A cada ano, empresas do mundo inteiro perdem bilhões de dólares por causa de fraudes, mas apenas 45% das companhias privadas de capital fechado têm especialistas em detectar e prevenir esse problema, de acordo com o IBR (International Bussines Report), feito pela Grant Thornton International, representada no Brasil pela Terco Grant Thornton. O Brasil, de acordo com o estudo, está abaixo da média mundial, com apenas 38% das empresas preocupadas em evitar fraudes.
É considerado fraude o roubo de recursos ou a contabilidade falsa –a falsificação ou alteração de registros de contabilidade ou de outros documentos.
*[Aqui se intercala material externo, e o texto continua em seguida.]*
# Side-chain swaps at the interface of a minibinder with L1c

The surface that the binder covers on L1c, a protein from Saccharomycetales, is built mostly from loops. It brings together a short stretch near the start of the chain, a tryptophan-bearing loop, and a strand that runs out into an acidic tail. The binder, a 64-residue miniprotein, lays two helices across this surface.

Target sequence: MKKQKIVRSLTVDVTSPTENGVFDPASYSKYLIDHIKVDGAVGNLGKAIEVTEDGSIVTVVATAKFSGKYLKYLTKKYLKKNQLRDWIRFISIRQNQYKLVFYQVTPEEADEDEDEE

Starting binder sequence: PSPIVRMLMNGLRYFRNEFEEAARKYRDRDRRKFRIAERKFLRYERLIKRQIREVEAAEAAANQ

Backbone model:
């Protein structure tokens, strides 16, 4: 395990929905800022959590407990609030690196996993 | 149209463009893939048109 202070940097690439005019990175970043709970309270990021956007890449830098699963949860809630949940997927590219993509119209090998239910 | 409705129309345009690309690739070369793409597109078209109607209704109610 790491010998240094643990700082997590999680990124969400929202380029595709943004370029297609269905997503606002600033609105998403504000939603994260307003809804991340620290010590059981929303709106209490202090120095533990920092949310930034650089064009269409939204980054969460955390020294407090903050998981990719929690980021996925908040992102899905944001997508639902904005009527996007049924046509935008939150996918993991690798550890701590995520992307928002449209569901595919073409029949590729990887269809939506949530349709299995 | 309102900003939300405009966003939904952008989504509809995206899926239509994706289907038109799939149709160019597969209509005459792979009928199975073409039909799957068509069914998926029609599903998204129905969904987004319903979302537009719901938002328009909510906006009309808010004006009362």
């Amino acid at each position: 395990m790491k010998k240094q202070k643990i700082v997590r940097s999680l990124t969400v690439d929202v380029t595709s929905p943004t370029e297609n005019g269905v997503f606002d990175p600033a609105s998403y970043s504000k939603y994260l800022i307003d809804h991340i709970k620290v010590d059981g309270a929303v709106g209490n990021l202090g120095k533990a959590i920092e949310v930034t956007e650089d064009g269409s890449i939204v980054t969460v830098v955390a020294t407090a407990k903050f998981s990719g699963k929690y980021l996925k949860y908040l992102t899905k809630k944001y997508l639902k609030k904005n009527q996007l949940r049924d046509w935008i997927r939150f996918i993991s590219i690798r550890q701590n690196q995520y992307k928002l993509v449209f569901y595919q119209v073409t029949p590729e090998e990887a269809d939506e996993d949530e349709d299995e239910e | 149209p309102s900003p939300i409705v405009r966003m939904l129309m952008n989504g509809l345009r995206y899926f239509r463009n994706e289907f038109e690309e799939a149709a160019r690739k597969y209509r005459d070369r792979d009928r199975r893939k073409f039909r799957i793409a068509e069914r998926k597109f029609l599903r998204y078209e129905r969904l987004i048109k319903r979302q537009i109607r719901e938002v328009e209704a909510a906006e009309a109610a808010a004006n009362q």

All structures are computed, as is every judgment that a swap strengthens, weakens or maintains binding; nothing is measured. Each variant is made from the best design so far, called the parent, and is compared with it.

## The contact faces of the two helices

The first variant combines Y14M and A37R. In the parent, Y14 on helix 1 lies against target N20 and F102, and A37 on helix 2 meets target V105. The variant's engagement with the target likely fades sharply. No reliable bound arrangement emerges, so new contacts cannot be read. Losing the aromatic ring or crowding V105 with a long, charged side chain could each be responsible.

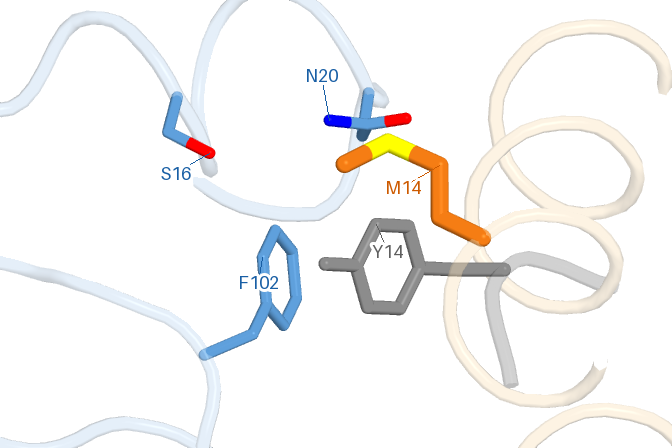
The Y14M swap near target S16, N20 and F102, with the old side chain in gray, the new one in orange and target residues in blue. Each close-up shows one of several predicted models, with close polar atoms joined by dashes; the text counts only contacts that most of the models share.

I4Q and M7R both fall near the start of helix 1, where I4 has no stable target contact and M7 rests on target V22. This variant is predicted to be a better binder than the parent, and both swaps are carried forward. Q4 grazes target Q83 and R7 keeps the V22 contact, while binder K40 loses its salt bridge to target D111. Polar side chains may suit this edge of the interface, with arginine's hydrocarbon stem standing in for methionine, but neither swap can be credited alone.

Quando se fala em recursos, eles incluem informações comerciais e a propriedade intelectual, o que pode prejudicar o dono legal se cair em mãos erradas ou se for vendido a um concorrente, por exemplo.
Para o diretor da área de Gestão de Riscos da Terco Grant Thornton, Leandro Sanches, o índice alcançado pelo Brasil reflete a atual visão dos empresários que, em alguns casos, desconhecem a relevância e as vantagens do monitoramento dos controles internos. “Trata-se de importante ferramenta gerencial, auxiliando inclusive na redução de custos por meio da otimização de processos, prevenção e detecção de fraudes”, disse.
Segundo Leandro, considerando as margens de crescimento de países emergentes como o Brasil, os empresários brasileiros deveriam se preocupar mais com a gestão de riscos. “Empresas que já possuem esta estrutura obtêm crescimento mais ordenado e sólido, o que é um grande diferencial competitivo”, comentou Leandro, lembrando, ainda, que a gestão de riscos é um dos requisitos da boa governança corporativa. “Isso dá transparência ao negócio, o que faz com que ele se torne mais valorizado no mercado”, completou.

Examinar
etapas
O líder global da GTI em assuntos relacionados a segurança, Ken Sharp, afirmou que é importante as empresas fazerem um exame de todas as etapas para se protegerem contra fraudes. “Um especialista em gerenciamento de riscos pode detectar atividades potencialmente fraudulentas em estágios inicias, o que diminui os riscos”, disse. Ainda de acordo com o executivo, “quando a economia mundial se enfraquece, como agora, e os empregos ficam ameaçados, a tentação para cometer fraudes aumenta bastante”. Por isso ele é categórico em afirmar que os empresários precisam ser extremamente vigilantes.
Entre as empresas que se preocupam com as fraudes, o número de contratados aumentou 12% em nível global. Regionalmente, os países de Nafta (Tratado Norte-Americano de Livre Comércio) tiveram o maior aumento (16%). A União Européia relatou um aumento de apenas 6%. Individualmente, os países do Nafta são os que mais têm especialistas (58%), enquanto que os da Ásia têm a menor porcentagem (26%).
O país que tem a taxa mais elevada de empresas que contratam especialistas contra fraudes são as Filipinas (72%). Além das Filipinas, outros países preocupados em se proteger contra fraudes são o México (71%), Rússia (63%), Armênia (59%) e Estados Unidos (59%). Os países que menos investem em segurança são Japão (17%), Dinamarca (17%) e França (23%).